Once analysts determine these labels, unsupervised models can then be used to produce feature representations of data and even be fed into supervised techniques. Supervised techniques make predictions in a discrete target label space or probability distribution; therefore, the results do not require immense interpretation. Machine explainability is still crucial in this respect. In other words, it's important to understand mathematically which pieces of information influenced a given result. Predictions typically do not cause an immediate reaction without analyst insight. These predictions and classifications should be interpreted as constructive data points for analysts to further investigate; they aim to decipher the threat points from the abundant noise of the deep and dark web.
Natural Language Processing
Natural language processing (NLP) techniques are seeing increased adoption among threat intelligence professionals because of the amount of text data produced daily. Cybercriminal enterprises can exist in separate corners of the world and still conduct lucrative operations through online communication. For instance, some of the communication applications preferred by threat actors facilitate the exchange of billions of messages every day. This avalanche of text and document data is another avenue for machine learning analysis in the form of NLP.
Data scientists employ several NLP techniques to support threat intelligence operations. Topic modeling is one such unsupervised technique that strives to cluster text based on its topical analysis, typically by using an algorithm called latent dirichlet allocation (LDA). After going through a labeling process like the one described previously, a data scientist can leverage this technique to investigate how topics are changing over time as the cyber threat landscape grows and evolves.
Knowledge Graph Representation
Knowledge graphs aim to visually represent an analyst's understanding of the cyber threat landscape. These graphs typically have edges and nodes similar to those we see in graph theory ; the nodes represent entities, events, or ideas, and the edges depict the relationship between them. Data scientists deploy knowledge graphs to represent relationships in an ecosystem. Information is stored in the form of "this topic relates to this other topic through this".

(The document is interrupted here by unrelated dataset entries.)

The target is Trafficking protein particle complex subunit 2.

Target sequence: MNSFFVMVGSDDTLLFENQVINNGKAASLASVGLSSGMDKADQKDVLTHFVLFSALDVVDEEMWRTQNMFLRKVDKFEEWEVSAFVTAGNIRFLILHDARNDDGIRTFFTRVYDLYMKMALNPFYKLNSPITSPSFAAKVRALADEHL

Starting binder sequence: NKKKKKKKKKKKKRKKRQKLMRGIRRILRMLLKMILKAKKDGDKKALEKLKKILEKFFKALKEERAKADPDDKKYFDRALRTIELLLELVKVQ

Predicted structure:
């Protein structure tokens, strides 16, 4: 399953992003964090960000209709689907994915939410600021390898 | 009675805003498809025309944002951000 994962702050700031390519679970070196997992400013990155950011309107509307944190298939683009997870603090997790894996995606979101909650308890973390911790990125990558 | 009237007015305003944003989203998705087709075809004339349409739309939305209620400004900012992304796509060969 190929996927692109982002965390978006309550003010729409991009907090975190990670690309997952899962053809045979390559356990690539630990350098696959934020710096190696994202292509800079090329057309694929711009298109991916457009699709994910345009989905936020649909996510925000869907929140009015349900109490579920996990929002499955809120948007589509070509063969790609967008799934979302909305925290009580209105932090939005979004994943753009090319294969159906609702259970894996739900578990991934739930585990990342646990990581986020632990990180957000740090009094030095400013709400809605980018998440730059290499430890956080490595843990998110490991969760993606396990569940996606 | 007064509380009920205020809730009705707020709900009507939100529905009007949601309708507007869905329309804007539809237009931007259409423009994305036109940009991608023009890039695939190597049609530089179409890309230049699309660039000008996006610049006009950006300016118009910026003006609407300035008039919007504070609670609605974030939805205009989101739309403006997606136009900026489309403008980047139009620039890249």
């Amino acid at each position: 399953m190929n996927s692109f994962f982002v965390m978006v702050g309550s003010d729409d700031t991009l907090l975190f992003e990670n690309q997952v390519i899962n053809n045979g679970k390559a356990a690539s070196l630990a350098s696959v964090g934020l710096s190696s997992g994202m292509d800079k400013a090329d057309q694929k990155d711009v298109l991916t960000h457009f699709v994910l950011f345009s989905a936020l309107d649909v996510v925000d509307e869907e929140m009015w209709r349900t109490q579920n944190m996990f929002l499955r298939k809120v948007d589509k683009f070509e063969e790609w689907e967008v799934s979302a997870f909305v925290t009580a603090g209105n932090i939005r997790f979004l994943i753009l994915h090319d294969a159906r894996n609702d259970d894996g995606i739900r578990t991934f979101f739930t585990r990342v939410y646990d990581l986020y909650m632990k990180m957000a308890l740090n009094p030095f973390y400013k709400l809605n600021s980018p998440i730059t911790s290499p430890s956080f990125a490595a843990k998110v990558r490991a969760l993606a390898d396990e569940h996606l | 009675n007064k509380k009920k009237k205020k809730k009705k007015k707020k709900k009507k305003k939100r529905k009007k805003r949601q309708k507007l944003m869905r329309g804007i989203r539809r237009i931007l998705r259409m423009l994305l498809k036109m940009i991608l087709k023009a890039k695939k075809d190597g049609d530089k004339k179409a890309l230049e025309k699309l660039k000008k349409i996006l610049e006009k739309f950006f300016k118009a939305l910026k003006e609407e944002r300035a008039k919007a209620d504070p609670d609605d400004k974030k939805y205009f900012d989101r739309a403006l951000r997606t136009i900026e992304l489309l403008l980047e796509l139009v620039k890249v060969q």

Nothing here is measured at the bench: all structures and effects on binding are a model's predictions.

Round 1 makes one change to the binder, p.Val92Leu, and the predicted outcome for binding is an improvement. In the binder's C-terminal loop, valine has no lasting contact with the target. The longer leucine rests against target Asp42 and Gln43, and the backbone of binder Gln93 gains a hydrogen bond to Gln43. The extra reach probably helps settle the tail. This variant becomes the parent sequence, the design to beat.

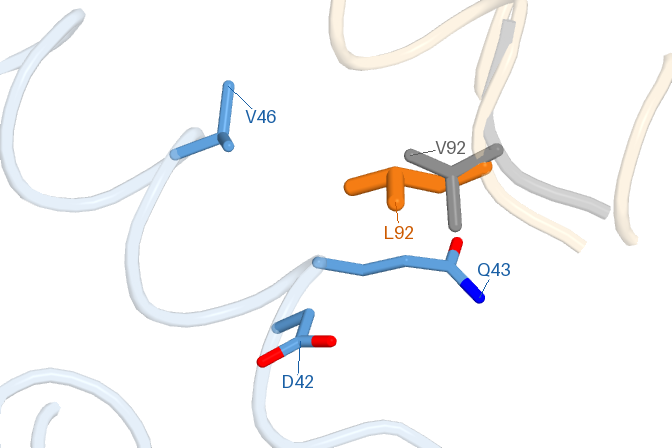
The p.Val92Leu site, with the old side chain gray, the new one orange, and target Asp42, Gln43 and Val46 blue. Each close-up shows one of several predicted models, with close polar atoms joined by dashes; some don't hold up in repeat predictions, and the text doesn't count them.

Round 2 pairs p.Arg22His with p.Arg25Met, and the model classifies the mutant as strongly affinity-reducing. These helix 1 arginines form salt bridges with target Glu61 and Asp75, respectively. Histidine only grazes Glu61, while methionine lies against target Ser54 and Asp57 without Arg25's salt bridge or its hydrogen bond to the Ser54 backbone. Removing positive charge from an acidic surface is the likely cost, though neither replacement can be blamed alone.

This technique allows data scientists and subject matter experts to ask questions like, "what kind country is this threat actor from?" or "what is the relationship between these two IP addresses?" Although complex, this graphical representation produces simple answers that can support and develop the factual representation of an ecosystem. The answers produced by a knowledge graph are not predictions, but connections representing the truth of a data source. It is a data scientist's job to feed these graphs with new data and to always refine and remodel node connections based on analyst insight. This process marks the beginning of a holistic AI understanding of dark web data sources.
Future of data science and cybersecurity
There is no arguing that data science provides valuable insight into the cyber threat landscape. The tools that data scientists create, manage, and iterate on can lead to insight much faster than an analyst is capable of on their own. It is easy to envision a future where analysts utilize AI models to quickly investigate activity on millions of different potential dangers and predict with confidence what these observations mean to an enterprise or institution. The growth AI has seen is partly due to an increased amount of data produced every day, and cybercriminals are not exempt from that truth. The more activity we see from threat actors, the more information data scientists have to eventually stop them. Welcome to the age of AI and analyst symbiosis.